Abstract

While outcomes of intra-atrial re-entrant tachycardia (IART) catheter ablation have considerably improved in adult congenital heart disease (ACHD), recurrences remain common with different circuits frequently encountered. We aimed to assess the value of programmed atrial stimulation after successful clinical IART catheter ablation in ACHD patients. Retrospective study including all ACHD patients undergoing IART catheter ablation in a large tertiary centre. After successful catheter ablation of the clinical arrhythmia, survival free from arrhythmia recurrence was analysed according to whether all inducible IART were targeted. From 2004 to 2020, 238 IART catheter ablations were performed (mean age 44.1 ± 15.0 years, 61.3% males).

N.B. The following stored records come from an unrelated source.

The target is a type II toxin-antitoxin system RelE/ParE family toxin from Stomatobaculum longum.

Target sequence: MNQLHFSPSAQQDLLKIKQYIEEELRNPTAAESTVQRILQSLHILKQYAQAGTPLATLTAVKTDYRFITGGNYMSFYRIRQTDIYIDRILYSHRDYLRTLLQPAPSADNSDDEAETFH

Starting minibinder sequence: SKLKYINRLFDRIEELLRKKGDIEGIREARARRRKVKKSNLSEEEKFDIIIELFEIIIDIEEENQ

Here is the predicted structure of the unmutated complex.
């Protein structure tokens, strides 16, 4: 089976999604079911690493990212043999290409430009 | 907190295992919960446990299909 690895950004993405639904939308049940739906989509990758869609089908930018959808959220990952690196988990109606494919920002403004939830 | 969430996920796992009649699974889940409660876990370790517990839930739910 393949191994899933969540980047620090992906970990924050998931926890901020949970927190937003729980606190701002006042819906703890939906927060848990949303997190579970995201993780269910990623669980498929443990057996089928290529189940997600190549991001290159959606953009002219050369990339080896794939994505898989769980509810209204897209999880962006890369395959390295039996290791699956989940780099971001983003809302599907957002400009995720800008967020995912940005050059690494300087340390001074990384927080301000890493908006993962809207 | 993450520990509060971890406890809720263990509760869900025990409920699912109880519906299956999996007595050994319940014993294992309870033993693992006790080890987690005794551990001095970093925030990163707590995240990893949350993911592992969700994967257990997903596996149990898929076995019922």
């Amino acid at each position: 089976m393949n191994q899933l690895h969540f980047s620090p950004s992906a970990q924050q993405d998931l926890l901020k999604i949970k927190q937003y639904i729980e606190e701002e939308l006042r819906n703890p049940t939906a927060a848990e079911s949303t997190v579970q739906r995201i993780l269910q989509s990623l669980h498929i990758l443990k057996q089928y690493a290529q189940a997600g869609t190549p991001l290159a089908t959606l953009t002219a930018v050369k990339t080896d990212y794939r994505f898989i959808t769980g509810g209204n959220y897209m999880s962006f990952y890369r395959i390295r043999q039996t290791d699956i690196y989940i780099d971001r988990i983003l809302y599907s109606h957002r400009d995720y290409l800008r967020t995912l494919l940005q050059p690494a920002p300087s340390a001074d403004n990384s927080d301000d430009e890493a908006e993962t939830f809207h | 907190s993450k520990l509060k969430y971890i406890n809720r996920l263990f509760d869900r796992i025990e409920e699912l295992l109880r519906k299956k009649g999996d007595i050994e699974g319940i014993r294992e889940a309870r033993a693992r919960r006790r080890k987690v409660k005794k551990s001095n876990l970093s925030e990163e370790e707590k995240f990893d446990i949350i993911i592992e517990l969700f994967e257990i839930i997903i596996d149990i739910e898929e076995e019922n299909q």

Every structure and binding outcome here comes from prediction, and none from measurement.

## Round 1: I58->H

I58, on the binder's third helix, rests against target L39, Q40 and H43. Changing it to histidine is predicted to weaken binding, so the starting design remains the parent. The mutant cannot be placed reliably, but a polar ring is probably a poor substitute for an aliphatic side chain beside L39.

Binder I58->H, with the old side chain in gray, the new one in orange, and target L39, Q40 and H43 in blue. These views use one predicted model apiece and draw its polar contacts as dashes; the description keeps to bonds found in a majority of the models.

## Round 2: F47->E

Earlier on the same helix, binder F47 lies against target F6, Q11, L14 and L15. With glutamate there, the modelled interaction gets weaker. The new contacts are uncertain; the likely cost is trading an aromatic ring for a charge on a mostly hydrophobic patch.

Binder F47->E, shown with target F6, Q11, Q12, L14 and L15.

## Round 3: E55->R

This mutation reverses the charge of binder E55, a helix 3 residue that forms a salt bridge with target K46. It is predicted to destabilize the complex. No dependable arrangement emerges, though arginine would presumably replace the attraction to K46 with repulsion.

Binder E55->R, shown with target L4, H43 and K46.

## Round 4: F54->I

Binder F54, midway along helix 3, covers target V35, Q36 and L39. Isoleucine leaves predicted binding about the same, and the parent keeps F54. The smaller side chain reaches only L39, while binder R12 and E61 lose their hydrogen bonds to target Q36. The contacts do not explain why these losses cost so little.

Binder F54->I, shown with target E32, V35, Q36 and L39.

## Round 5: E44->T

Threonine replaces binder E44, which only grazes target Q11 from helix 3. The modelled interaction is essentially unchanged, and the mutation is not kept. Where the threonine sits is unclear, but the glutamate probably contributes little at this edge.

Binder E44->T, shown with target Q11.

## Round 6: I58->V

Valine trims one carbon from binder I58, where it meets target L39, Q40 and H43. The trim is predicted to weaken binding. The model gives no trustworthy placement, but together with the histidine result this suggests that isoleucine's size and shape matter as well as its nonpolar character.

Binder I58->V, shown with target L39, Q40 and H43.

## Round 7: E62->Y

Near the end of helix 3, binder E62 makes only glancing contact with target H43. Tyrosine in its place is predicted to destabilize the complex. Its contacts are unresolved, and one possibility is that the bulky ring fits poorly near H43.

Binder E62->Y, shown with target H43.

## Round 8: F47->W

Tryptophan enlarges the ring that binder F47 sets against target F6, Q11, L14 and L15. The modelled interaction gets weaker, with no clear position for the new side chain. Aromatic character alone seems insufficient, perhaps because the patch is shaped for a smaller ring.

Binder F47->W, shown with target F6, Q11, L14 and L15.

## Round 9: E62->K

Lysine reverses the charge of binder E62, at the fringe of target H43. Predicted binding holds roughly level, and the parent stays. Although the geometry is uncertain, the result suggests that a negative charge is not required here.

Acute procedural success of clinical arrhythmia was achieved in 208 (87.4%) procedures. Among 122 (58.7%) patients with programmed atrial stimulation, at least one other IART was induced in 61 (50%) patients. All inducible IART were ablated in 54 (88.5%) patients whereas 7 (11.5%) patients had at least one non-targeted inducible IART. Patients with non-targeted inducible IART had a higher risk of atrial arrhythmia recurrence compared to inducible patients with ablation of all IART (HR = 5.7, 95% CI: 1.7–18.4), with 12-month survival rates of 22.9% and 77.7%, respectively. Inducible patients with successful ablation of all IART had a similar risk of atrial arrhythmia recurrence compared to non-inducible patients (HR = 0.6, 95% CI: 0.3–1.3) ( Fig. 1 ). Our findings suggest that final programmed atrial stimulation is associated with improved outcomes in ACHD patients referred for IART ablation when all inducible IART are targeted and successfully ablated.